╭──
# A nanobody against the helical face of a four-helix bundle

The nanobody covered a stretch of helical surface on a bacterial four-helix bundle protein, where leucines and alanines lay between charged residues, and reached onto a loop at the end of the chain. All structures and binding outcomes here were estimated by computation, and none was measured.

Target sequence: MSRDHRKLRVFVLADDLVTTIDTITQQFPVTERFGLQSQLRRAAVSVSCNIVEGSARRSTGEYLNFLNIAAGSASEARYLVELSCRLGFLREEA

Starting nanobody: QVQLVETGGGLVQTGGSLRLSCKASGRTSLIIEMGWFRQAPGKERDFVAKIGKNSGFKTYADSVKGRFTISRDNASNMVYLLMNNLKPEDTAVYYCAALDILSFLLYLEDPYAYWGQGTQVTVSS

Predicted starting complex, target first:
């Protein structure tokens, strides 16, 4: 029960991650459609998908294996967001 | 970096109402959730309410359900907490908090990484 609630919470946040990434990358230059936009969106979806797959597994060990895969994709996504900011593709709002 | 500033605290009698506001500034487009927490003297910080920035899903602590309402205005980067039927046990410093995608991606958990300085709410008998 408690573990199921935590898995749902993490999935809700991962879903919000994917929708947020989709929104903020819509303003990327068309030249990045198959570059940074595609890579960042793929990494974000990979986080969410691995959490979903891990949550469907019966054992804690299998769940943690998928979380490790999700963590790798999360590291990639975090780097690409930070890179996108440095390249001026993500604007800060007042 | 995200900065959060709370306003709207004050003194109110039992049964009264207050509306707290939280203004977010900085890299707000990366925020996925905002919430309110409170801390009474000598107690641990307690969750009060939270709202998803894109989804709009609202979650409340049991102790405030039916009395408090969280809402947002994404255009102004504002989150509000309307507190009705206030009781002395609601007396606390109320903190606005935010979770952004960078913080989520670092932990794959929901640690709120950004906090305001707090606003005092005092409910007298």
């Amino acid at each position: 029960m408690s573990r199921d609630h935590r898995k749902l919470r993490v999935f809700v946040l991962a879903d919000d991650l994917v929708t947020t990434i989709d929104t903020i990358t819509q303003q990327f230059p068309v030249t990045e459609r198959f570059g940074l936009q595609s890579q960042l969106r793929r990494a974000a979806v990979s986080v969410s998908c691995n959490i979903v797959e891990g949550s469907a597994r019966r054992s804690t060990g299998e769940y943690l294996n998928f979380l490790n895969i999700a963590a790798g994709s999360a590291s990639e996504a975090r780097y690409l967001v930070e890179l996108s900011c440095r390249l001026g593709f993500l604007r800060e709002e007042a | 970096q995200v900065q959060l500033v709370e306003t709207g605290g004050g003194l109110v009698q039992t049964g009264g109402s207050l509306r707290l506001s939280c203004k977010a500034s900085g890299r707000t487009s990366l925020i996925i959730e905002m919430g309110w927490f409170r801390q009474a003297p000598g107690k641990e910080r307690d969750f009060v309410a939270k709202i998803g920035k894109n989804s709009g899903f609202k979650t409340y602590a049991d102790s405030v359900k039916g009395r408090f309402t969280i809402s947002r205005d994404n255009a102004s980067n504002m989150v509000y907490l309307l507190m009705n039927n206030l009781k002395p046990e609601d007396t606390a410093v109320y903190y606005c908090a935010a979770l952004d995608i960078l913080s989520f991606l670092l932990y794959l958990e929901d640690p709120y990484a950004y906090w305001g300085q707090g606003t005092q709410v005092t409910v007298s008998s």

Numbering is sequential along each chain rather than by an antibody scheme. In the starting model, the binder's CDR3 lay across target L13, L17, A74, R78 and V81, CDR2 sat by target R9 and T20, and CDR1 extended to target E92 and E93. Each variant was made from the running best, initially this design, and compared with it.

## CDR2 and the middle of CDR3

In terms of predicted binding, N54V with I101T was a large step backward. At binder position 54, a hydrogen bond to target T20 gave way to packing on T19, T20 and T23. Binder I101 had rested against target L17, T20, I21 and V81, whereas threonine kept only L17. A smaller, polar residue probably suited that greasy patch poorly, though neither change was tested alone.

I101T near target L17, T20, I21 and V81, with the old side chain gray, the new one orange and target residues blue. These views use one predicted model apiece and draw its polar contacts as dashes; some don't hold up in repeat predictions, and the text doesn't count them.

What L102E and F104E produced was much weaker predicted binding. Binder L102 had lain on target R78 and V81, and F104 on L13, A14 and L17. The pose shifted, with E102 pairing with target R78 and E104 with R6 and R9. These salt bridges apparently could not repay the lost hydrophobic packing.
╰──
╭──
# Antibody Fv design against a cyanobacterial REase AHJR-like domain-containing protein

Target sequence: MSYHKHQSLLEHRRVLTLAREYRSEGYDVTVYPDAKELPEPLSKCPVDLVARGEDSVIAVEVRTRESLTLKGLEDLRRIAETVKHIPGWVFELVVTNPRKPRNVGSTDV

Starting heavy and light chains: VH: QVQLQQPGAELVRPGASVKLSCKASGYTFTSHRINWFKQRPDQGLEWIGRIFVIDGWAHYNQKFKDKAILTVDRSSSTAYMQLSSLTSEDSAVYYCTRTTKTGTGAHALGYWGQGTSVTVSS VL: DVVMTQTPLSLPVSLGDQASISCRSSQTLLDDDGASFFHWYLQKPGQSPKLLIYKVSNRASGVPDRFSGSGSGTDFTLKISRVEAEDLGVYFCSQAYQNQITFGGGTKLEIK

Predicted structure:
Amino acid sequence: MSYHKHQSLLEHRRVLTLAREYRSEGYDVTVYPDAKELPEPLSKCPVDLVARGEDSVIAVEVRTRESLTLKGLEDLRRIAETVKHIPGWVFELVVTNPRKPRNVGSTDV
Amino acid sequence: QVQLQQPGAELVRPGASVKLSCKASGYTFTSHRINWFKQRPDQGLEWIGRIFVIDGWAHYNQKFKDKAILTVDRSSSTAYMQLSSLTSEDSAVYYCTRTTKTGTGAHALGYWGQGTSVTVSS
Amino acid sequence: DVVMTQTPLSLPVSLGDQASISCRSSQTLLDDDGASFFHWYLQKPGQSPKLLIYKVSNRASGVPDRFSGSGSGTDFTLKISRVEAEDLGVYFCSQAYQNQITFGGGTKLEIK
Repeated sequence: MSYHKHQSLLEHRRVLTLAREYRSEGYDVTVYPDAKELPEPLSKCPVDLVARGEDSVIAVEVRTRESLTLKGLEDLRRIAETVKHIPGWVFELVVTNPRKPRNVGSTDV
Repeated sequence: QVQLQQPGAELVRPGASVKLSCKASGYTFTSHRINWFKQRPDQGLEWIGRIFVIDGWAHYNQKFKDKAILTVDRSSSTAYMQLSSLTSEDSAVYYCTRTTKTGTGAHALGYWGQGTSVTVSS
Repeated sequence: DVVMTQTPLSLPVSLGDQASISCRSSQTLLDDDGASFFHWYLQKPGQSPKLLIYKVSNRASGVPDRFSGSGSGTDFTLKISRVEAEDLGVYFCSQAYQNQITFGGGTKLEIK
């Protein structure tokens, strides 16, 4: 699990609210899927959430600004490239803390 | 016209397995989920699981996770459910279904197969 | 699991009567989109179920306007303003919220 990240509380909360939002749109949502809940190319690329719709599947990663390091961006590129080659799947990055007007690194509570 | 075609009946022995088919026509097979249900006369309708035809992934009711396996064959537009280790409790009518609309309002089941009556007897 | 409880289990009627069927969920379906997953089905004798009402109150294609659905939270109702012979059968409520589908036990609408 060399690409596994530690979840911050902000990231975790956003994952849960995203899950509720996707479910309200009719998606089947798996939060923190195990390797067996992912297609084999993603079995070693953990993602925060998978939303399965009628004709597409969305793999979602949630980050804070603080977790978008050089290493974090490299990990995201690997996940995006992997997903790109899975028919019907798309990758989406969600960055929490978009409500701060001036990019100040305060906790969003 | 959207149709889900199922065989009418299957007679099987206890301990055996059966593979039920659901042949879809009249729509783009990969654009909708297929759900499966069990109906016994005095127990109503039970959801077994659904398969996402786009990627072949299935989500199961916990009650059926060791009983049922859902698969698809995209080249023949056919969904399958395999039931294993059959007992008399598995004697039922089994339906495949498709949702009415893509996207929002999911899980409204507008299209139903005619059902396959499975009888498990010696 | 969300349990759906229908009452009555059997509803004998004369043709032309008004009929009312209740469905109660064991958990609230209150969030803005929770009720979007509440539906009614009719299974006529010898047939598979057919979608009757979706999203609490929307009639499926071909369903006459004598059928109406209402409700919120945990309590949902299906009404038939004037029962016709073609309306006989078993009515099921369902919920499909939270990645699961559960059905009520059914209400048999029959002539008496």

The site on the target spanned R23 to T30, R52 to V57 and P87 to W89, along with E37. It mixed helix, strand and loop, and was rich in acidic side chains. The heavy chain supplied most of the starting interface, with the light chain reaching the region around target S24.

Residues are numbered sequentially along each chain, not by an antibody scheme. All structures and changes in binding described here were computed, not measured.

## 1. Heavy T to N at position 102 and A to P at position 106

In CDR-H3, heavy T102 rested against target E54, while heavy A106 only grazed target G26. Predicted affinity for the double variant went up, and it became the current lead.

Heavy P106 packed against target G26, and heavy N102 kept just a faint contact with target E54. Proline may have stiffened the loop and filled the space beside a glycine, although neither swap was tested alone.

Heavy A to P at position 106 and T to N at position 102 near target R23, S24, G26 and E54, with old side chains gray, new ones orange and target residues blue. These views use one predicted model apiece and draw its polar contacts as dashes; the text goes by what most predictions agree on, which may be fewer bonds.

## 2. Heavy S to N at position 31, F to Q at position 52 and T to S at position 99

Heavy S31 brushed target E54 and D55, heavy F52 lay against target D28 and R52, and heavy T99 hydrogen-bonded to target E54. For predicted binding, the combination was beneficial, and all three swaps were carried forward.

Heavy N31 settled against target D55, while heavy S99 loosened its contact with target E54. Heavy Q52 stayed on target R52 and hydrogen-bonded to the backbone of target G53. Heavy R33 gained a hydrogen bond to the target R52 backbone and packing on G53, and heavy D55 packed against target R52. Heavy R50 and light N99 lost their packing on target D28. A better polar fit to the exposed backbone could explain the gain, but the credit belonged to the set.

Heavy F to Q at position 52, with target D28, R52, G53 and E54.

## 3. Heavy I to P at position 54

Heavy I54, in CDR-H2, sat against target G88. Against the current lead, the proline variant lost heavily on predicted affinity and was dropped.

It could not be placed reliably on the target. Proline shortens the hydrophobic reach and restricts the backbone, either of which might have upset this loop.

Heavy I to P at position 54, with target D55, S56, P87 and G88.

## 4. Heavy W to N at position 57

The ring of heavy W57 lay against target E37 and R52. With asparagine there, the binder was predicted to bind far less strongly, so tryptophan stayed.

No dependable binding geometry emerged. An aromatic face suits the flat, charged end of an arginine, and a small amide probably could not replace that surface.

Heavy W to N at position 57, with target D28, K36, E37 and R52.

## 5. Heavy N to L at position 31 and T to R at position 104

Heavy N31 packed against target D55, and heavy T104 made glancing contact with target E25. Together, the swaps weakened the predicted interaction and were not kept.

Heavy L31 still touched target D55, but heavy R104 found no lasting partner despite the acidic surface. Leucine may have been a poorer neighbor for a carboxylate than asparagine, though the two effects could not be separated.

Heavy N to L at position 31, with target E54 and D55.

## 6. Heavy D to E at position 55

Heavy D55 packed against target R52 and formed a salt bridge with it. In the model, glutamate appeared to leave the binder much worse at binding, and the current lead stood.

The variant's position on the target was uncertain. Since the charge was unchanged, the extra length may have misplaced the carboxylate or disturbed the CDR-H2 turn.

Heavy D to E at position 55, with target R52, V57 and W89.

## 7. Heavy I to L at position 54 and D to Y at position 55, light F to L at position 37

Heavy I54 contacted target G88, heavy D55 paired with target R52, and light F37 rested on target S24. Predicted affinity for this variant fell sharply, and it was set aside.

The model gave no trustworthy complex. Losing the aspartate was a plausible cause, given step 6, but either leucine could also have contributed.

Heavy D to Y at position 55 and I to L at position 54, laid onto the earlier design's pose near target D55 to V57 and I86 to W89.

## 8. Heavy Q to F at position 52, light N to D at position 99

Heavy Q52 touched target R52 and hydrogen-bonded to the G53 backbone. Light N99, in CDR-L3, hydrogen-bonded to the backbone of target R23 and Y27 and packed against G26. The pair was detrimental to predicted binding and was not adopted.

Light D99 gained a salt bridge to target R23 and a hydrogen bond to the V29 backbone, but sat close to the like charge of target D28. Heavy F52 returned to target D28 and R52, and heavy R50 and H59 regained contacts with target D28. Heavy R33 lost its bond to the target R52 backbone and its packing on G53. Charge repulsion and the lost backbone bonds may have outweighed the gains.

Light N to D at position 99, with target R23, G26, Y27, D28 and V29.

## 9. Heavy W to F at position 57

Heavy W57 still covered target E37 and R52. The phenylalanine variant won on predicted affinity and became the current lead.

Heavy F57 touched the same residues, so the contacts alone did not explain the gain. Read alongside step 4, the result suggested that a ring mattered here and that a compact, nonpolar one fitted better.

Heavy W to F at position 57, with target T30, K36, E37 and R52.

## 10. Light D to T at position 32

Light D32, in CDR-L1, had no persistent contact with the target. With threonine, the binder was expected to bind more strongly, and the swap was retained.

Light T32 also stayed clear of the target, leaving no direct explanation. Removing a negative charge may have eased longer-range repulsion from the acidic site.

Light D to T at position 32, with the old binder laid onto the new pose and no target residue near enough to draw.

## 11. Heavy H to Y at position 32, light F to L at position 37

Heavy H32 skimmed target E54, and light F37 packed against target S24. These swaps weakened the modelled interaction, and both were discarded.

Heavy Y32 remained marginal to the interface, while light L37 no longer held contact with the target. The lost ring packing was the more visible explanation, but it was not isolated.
╰──
Work task. In the listing above, the lines from the one containing "# A nanobody" through the one containing "Predicted starting complex, target" must be set down exactly, with no other lines.

Solution for this task.
# A nanobody against the helical face of a four-helix bundle

The nanobody covered a stretch of helical surface on a bacterial four-helix bundle protein, where leucines and alanines lay between charged residues, and reached onto a loop at the end of the chain. All structures and binding outcomes here were estimated by computation, and none was measured.

Target sequence: MSRDHRKLRVFVLADDLVTTIDTITQQFPVTERFGLQSQLRRAAVSVSCNIVEGSARRSTGEYLNFLNIAAGSASEARYLVELSCRLGFLREEA

Starting nanobody: QVQLVETGGGLVQTGGSLRLSCKASGRTSLIIEMGWFRQAPGKERDFVAKIGKNSGFKTYADSVKGRFTISRDNASNMVYLLMNNLKPEDTAVYYCAALDILSFLLYLEDPYAYWGQGTQVTVSS

Predicted starting complex, target first:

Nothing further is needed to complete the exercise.